So I finally have television again. As I mentioned a few posts ago, I went and visited my dad this past Saturday. Our mission for that afternoon was to hook me up with a television antenna, a digital converter box, and a television stand. Check, check, and check. After a long and harrowing afternoon trying to assemble the tv stand and negotiate all the wires, I was finally able to put on the tv by the evening. After Pito had left, I was able to watch, of all things, the women's U.S. Open semifinal between Serena Williams and Kim Clijsters; as fate would have it, it was the match where Serena blew her lid and thus blew the match by threatening to shove a tennis ball down a line-judge's throat. Great drama. Proof that sports has always been and always will be the best form of reality tv.

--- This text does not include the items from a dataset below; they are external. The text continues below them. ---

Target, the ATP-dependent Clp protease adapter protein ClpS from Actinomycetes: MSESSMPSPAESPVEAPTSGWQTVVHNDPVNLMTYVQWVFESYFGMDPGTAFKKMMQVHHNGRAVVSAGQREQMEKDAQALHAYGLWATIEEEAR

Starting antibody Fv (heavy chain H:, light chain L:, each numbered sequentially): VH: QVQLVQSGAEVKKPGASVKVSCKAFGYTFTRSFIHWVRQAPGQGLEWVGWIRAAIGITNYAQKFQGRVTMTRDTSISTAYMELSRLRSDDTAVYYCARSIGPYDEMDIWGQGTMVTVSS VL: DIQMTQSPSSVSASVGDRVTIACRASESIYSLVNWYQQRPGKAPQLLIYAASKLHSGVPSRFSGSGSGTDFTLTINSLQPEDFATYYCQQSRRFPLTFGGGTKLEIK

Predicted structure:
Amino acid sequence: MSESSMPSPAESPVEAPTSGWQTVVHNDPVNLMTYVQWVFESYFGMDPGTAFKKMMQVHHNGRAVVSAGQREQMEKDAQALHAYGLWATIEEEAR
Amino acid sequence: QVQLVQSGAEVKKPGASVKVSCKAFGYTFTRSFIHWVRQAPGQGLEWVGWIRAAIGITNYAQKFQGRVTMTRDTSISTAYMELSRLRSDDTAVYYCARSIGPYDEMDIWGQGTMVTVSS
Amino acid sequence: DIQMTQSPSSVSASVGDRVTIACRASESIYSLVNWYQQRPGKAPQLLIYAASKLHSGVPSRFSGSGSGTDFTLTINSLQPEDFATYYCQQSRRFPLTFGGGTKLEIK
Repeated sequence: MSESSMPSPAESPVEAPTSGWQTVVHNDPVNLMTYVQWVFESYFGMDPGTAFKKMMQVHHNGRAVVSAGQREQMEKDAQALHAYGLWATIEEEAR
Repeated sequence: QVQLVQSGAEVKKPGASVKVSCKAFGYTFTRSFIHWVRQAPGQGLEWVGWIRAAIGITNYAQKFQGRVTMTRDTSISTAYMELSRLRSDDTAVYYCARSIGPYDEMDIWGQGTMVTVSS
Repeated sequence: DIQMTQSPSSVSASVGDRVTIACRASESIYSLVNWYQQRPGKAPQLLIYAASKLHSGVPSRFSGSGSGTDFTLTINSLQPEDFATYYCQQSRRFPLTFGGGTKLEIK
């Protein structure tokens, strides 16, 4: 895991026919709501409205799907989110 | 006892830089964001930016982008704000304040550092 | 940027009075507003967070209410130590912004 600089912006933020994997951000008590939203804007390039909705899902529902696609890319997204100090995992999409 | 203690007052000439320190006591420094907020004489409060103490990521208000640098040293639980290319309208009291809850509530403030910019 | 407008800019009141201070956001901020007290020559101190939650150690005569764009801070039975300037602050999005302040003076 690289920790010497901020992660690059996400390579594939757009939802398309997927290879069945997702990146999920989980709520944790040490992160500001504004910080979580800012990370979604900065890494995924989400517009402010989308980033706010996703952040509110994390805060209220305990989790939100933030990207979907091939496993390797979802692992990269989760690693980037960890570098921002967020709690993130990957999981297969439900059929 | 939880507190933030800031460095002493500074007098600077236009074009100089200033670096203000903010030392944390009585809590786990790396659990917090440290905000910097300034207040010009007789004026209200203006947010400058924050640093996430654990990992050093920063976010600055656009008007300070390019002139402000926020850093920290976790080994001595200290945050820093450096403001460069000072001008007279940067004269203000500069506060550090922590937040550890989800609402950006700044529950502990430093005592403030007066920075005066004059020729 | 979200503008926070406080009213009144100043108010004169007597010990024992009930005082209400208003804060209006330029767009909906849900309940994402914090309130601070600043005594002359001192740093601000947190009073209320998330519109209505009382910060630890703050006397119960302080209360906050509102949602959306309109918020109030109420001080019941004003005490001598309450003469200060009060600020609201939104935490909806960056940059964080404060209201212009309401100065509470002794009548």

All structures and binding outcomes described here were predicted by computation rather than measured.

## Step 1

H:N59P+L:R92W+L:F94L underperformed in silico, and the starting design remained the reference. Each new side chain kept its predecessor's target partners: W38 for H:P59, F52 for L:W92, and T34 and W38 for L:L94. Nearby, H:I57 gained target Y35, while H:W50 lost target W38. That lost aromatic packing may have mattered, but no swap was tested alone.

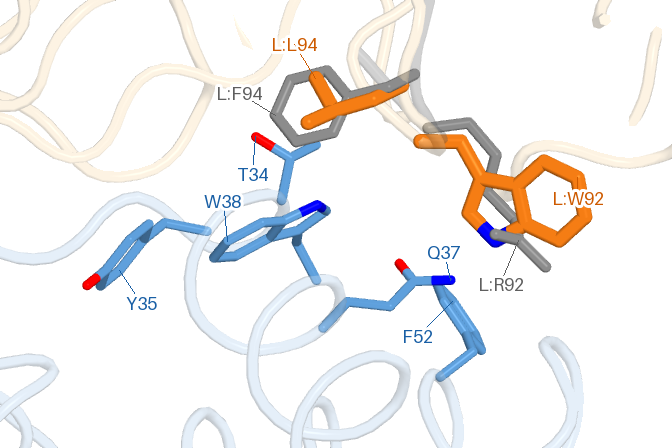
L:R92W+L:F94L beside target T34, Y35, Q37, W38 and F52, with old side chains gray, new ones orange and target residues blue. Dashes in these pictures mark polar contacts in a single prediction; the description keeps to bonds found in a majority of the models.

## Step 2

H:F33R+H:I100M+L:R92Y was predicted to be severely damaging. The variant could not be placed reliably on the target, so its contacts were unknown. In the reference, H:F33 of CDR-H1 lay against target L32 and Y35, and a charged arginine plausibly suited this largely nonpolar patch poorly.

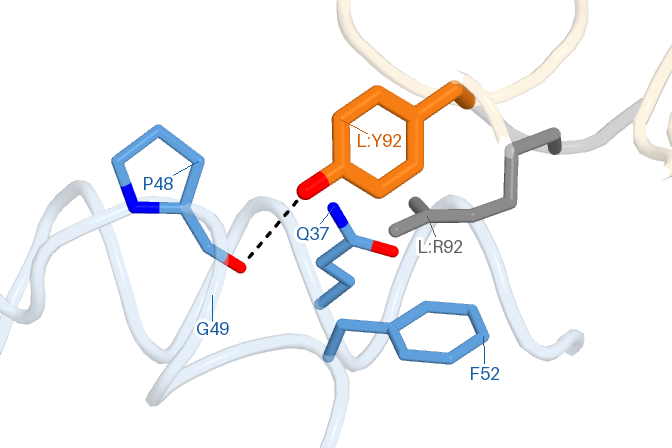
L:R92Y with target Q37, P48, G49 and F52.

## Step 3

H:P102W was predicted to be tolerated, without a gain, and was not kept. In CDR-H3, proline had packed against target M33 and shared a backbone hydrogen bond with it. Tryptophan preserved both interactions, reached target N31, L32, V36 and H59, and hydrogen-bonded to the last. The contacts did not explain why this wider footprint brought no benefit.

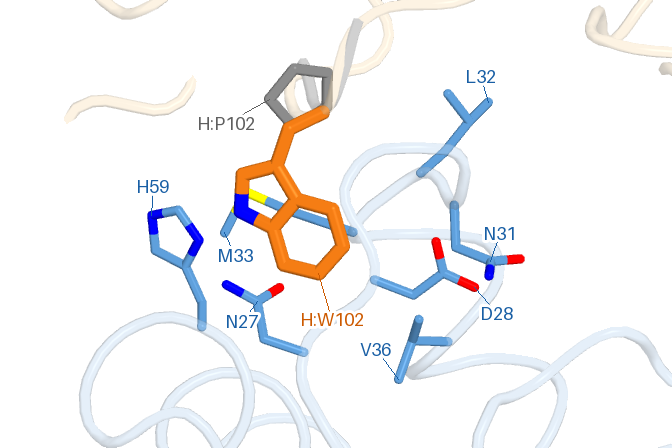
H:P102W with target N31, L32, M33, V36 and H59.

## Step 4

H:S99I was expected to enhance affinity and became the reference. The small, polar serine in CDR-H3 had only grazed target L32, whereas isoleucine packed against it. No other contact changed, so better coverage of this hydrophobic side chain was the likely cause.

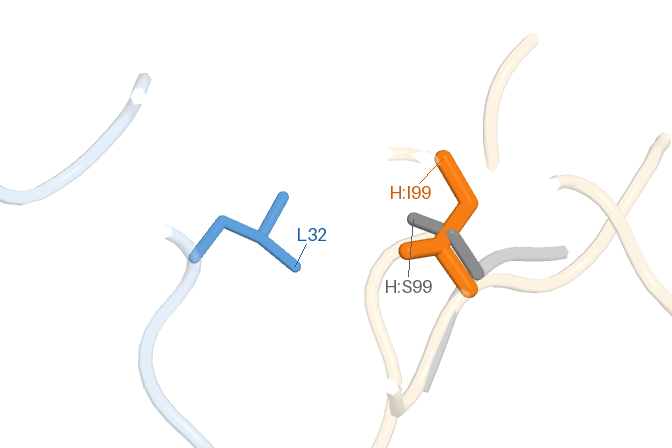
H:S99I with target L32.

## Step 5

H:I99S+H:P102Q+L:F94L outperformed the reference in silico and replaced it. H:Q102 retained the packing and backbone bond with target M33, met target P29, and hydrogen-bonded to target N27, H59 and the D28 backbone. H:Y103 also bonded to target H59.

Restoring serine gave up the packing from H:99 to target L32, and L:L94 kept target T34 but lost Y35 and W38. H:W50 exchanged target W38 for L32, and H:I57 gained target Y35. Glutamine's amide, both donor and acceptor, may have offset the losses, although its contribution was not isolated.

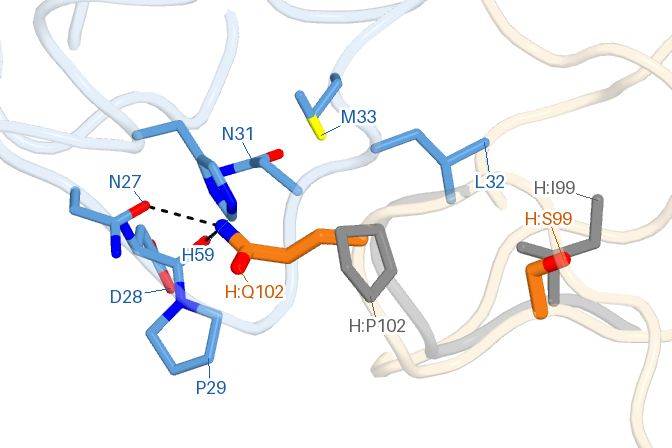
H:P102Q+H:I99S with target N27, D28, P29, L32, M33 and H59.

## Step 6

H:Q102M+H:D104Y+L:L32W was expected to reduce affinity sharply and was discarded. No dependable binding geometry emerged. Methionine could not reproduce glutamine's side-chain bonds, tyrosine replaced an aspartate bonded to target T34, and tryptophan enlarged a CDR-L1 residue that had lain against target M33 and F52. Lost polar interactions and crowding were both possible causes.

Finally tonight, I'd like to mention that I finished the book "My Antonia", by Willa Cather, this past Sunday night. It is one of the most beautiful novels that I have ever read. It's about the love between a boy and a girl, who eventually become man and woman, but whose love is never fulfilled, much less consummated, with anything more than a kiss. It showed that true love, as it is really felt and expressed, has very little if anything to do with sex. It showed that true love is truly beautiful. And so, although the main characters' love was never fulfilled with each other in any traditional, logical, or preordained sense, thus giving the novel a tragic feel and the reader a certain feeling of discouragement, it was ultimately a romance of the highest order. Even more than the dynamic between Antonia and Jim Burden, the book really romanticizes, in a non-proselytizing manner, the plains of the American midwest. The imagery and lyrical descriptiveness with which Cather describes the land of Nebraska was incredibly moving and simply beautiful. I'll finish this post with two beautiful quotes from "My Antonia", one of scenic imagery and the other of pure love:
"If there was a road, I could not make it out in the faint starlight. There was nothing but land: not a country at all, but the material out of which countries are made."
"The idea of you is a part of my mind; you influence my likes and dislikes, all my tastes, hundreds of times when I don't realize it. You really are a part of me."